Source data
────
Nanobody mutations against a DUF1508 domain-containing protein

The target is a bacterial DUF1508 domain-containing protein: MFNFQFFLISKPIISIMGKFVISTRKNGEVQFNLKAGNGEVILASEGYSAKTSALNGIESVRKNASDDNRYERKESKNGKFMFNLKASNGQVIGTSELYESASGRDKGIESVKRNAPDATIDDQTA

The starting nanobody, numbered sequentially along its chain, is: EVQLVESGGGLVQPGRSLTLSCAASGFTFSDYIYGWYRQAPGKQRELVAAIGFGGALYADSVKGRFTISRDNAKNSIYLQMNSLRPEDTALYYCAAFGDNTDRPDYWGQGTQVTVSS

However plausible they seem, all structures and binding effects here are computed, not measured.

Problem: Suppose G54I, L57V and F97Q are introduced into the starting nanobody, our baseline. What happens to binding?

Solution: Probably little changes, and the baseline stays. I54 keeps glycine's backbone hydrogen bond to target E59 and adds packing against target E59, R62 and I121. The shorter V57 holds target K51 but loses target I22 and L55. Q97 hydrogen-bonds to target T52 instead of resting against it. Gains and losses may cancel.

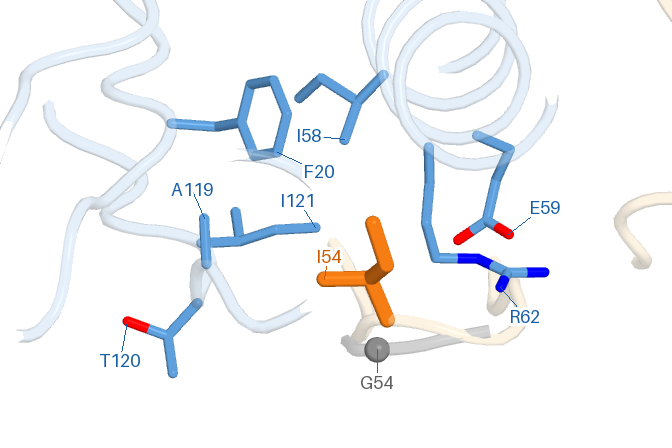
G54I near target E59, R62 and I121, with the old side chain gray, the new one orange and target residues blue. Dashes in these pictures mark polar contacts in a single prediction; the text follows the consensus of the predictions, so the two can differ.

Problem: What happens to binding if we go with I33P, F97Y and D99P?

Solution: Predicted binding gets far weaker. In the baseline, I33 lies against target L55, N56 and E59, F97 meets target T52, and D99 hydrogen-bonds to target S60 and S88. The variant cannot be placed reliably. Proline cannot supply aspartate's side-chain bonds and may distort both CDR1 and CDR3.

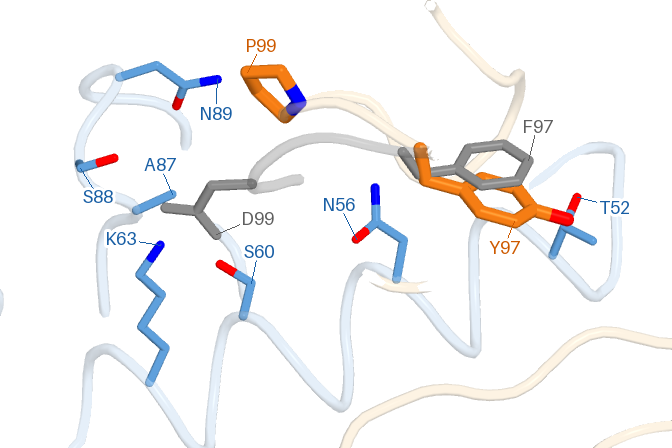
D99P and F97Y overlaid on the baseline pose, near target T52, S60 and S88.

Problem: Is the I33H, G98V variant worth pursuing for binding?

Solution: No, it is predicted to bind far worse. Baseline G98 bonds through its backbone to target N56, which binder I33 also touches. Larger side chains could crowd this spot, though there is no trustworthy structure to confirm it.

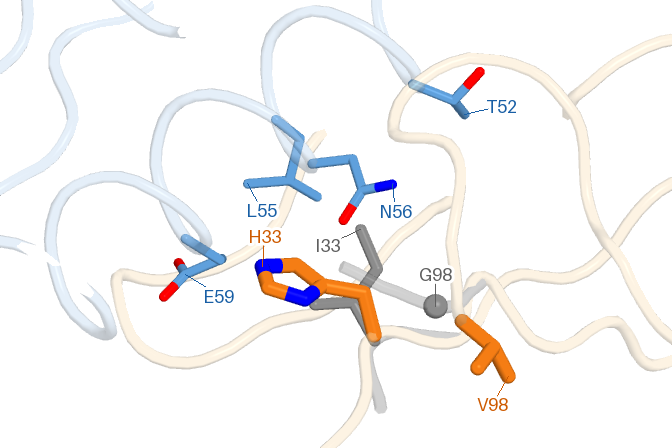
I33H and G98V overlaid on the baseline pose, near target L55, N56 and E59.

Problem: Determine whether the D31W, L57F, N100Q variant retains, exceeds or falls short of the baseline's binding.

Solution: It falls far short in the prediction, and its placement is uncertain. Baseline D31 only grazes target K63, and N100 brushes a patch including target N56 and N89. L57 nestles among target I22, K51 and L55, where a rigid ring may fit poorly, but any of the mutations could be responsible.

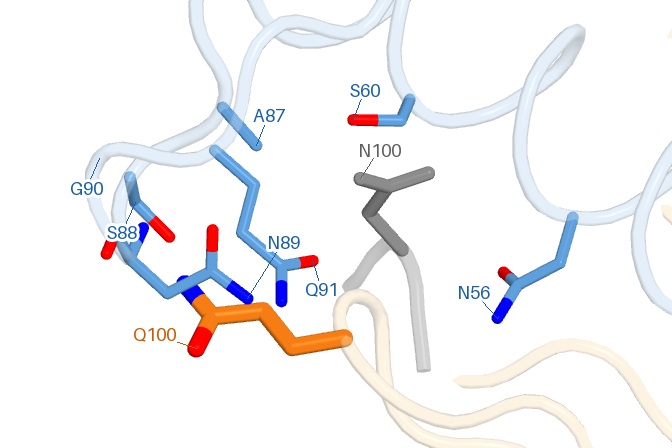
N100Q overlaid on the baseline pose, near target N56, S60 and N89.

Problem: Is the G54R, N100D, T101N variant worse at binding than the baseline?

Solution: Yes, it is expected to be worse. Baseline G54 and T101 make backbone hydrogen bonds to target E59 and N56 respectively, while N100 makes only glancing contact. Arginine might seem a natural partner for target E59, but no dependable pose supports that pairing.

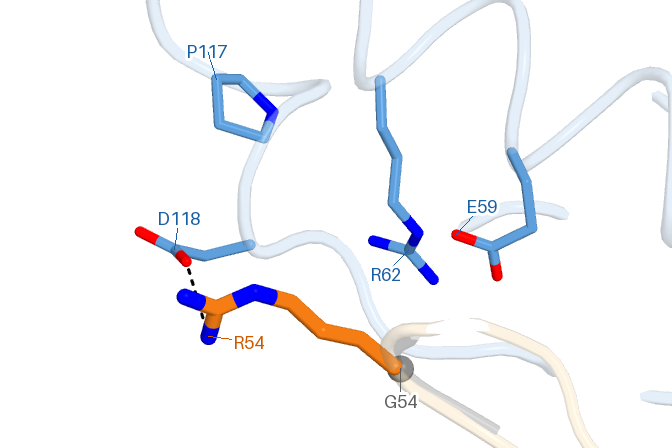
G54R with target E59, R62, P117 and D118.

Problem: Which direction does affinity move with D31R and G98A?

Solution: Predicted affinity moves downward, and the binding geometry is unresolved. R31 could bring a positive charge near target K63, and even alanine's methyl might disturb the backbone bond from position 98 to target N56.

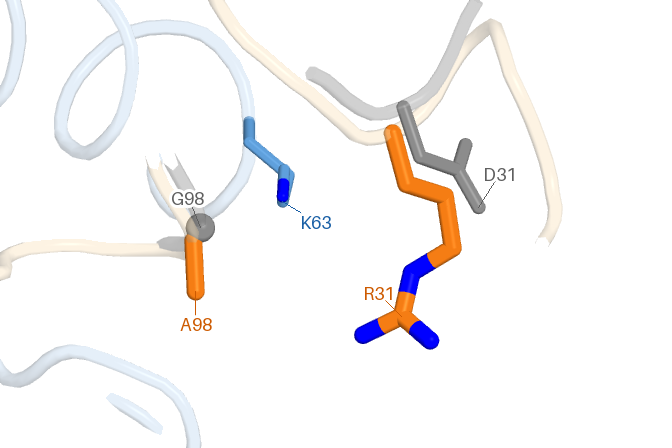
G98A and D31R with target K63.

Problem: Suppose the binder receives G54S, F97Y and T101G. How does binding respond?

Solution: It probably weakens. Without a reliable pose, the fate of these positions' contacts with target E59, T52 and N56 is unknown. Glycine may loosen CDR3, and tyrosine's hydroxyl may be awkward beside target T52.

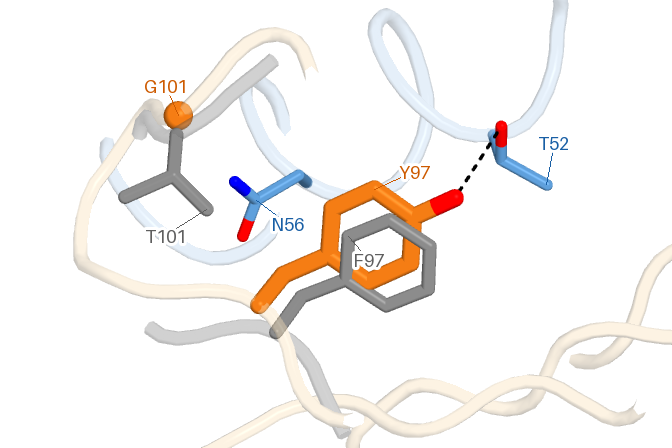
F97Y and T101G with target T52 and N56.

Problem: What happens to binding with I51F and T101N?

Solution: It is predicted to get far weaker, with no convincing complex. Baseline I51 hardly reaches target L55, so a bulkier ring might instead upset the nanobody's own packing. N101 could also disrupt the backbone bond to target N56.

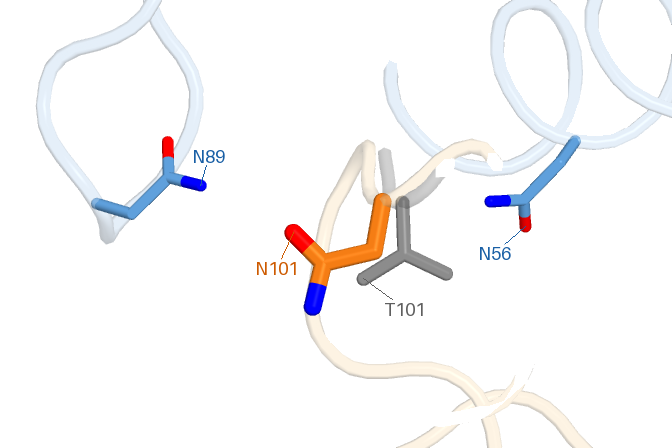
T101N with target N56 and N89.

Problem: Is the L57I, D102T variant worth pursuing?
────
(Instructions to follow) Leave out the pictures, and write out exactly the lines from the line containing "Solution: Yes, it" through the end of the records above.

(Finished exercise)
Solution: Yes, it is expected to be worse. Baseline G54 and T101 make backbone hydrogen bonds to target E59 and N56 respectively, while N100 makes only glancing contact. Arginine might seem a natural partner for target E59, but no dependable pose supports that pairing.

G54R with target E59, R62, P117 and D118.

Problem: Which direction does affinity move with D31R and G98A?

Solution: Predicted affinity moves downward, and the binding geometry is unresolved. R31 could bring a positive charge near target K63, and even alanine's methyl might disturb the backbone bond from position 98 to target N56.

G98A and D31R with target K63.

Problem: Suppose the binder receives G54S, F97Y and T101G. How does binding respond?

Solution: It probably weakens. Without a reliable pose, the fate of these positions' contacts with target E59, T52 and N56 is unknown. Glycine may loosen CDR3, and tyrosine's hydroxyl may be awkward beside target T52.

F97Y and T101G with target T52 and N56.

Problem: What happens to binding with I51F and T101N?

Solution: It is predicted to get far weaker, with no convincing complex. Baseline I51 hardly reaches target L55, so a bulkier ring might instead upset the nanobody's own packing. N101 could also disrupt the backbone bond to target N56.

T101N with target N56 and N89.

Problem: Is the L57I, D102T variant worth pursuing?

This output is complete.